不过,将“五五宪草”中关于“中华国族”的表述和承认国内各民族存在的事实,仅仅归结为孙科、陈长蘅等立法院人士或者孙科一系的坚执之果,恐怕还过于简单。事实上,20世纪30年代中后期,国民党高层内部,在要不要承认国内各少数民族的“民族”身份问题上,意见始终是分歧不定、缺乏强有力共识的。类似孙科之思想者,还有多人。以冯玉祥的有关思想为例,1935年前后,他就受苏俄民族政策影响较大,主张承认少数民族的“民族”身份,并著文公开批评国民政府的边疆政策无异于愚弄“边疆民族和人民”,呼吁“对于各民族的待遇一律平等而优待,绝不加以歧视”。[98]而当时他不仅与孙科一道,同为国民党五届一中全会中央执行委员会的常委之一,还是国民军事委员会的副委员长,次年又与孙科一道,共同列名为国民党五届二中全会的九名主席团成员。不仅如此,甚至于国民党的五全大会正式通过的宣言,也令人惊异地包含了公开承认少数民族之“民族”名义的内容,据说其草拟者竟然还是一年前公开反对这一观点的戴季陶其人,而国民党元老于右任和张继,也联署表示了支持。他们的意思:一是承认现存各民族名义,二是各民族参政应纳入地区范围,而不以民族为单位。在此前提下,可以享受特殊待遇、适当增加代表名额等。[99]这一改变,可能与华北危机之后国民党逐渐明确的“联苏抗日”之外交策略,不无一定关系。而蒋介石个人,即便当时不愿意接受少数民族为“民族”,至少对“五五宪草”中的总纲第五条以及五全大会宣言中的有关表述,也还是一度给予了容忍。
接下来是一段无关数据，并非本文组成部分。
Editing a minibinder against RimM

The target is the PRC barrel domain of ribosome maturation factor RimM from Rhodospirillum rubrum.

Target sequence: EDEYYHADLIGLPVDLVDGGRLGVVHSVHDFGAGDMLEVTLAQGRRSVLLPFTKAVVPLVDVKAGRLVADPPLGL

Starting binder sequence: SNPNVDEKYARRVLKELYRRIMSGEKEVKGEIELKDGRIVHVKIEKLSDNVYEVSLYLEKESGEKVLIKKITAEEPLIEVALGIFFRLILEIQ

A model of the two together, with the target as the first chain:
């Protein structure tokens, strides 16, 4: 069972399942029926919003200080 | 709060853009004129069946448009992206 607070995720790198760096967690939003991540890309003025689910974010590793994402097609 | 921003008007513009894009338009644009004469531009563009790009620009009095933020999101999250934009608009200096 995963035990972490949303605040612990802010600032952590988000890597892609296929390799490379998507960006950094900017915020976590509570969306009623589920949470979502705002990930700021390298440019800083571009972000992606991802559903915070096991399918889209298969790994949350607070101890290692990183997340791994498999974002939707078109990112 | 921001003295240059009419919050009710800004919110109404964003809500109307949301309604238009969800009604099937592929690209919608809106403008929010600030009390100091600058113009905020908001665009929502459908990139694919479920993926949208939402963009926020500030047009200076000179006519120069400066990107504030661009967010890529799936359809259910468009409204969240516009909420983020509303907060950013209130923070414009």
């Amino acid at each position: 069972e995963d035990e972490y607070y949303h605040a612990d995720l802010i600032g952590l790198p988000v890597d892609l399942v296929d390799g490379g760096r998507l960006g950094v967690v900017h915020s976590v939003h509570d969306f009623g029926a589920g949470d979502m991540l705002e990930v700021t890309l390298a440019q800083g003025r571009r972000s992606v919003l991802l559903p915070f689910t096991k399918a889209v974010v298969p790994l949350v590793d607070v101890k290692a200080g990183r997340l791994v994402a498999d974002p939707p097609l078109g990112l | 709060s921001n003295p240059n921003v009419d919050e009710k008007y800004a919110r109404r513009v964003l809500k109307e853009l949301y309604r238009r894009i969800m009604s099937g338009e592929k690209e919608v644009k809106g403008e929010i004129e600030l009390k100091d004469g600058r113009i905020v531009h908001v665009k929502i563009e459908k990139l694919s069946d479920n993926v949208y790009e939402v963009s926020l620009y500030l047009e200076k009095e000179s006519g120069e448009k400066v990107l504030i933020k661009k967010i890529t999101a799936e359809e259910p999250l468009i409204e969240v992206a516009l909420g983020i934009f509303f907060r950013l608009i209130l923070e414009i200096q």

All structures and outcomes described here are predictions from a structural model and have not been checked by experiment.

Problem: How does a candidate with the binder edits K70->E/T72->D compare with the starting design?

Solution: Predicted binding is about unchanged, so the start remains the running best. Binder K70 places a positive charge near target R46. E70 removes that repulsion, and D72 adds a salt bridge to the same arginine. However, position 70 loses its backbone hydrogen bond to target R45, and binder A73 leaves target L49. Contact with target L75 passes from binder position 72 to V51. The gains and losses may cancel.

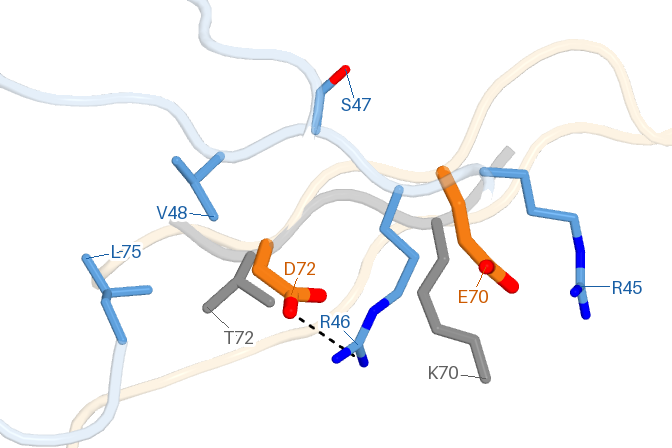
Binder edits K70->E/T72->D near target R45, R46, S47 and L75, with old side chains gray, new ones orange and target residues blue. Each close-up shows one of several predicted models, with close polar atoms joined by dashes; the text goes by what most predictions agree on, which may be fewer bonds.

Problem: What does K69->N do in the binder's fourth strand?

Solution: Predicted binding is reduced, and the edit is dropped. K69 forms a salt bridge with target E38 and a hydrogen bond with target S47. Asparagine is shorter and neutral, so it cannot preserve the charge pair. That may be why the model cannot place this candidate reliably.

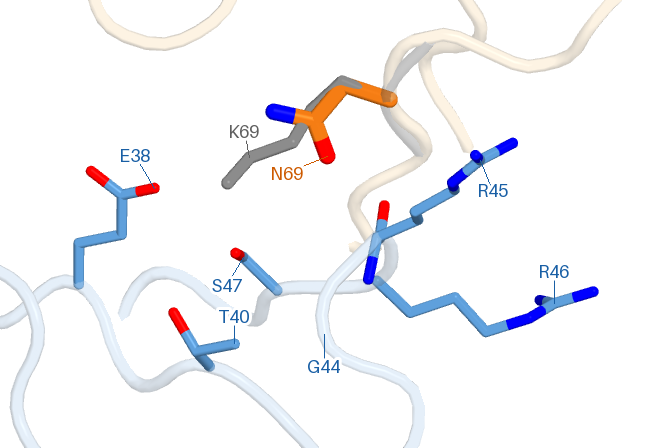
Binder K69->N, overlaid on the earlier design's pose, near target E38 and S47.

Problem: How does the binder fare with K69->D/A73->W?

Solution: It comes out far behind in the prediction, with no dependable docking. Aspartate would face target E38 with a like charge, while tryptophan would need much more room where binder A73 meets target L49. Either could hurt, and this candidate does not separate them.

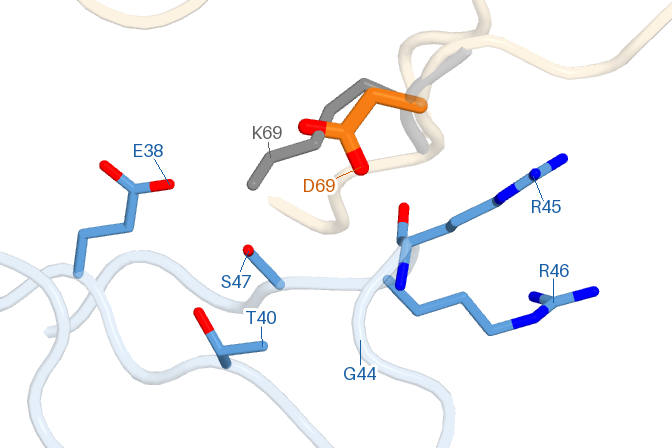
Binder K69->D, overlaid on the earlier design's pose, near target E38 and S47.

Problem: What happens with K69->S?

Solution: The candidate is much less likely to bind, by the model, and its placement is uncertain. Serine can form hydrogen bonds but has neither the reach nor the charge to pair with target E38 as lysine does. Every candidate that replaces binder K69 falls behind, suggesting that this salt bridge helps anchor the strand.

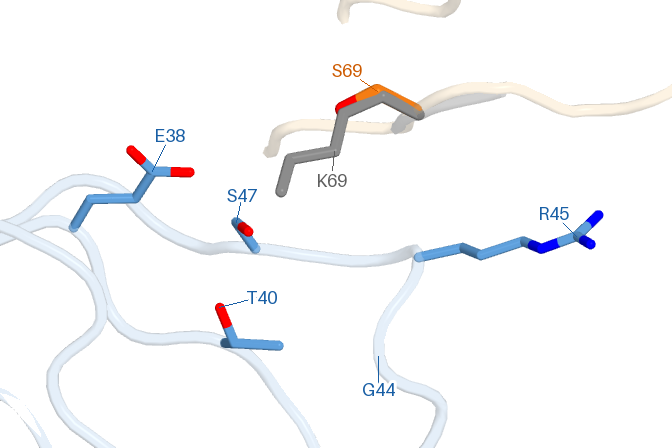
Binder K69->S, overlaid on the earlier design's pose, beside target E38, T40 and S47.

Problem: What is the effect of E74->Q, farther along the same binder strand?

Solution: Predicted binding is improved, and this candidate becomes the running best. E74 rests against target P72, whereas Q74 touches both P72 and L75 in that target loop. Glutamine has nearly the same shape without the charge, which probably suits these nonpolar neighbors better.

值得注意的是,同承认国内各少数民族的“民族”身份相一致,这一时期,强调各民族政治上不可分离的整体概念——“国族”之使用,在国民党的官方文件中也越来越多。据笔者的阅读印象,大约在1931年“九一八”事变之后,“国族”一词已不断地出现在国民党的官方文书里,1935年时已经是相当正规而不容忽视了。如国民党五大宣言及其五届一中全会重要决议案里,就都反复使用了“国族”概念,前者宣称“吾人必须团结四万万人民为一大国族,建设三民主义强固之国家”,“重边政、弘教化,以固国族而成统一”,特别强调“必须扶助国内各民族文化经济之发展,培养其社会及家族个人自治之能力,尊重其宗教信仰与社会组织之优点,以期巩固国家之统一,增进国族之团结”;后者则要求党员“团结国族,共赴国难……增进边区人民国家民族之意识”,等等。“国族”概念在国民党政治话语中的时兴,不管与孙科本人地位的提升与思想倾向有无关联,都肯定为他在宪法草案的起草中直接使用“中华国族”概念并得到认可,创造了条件。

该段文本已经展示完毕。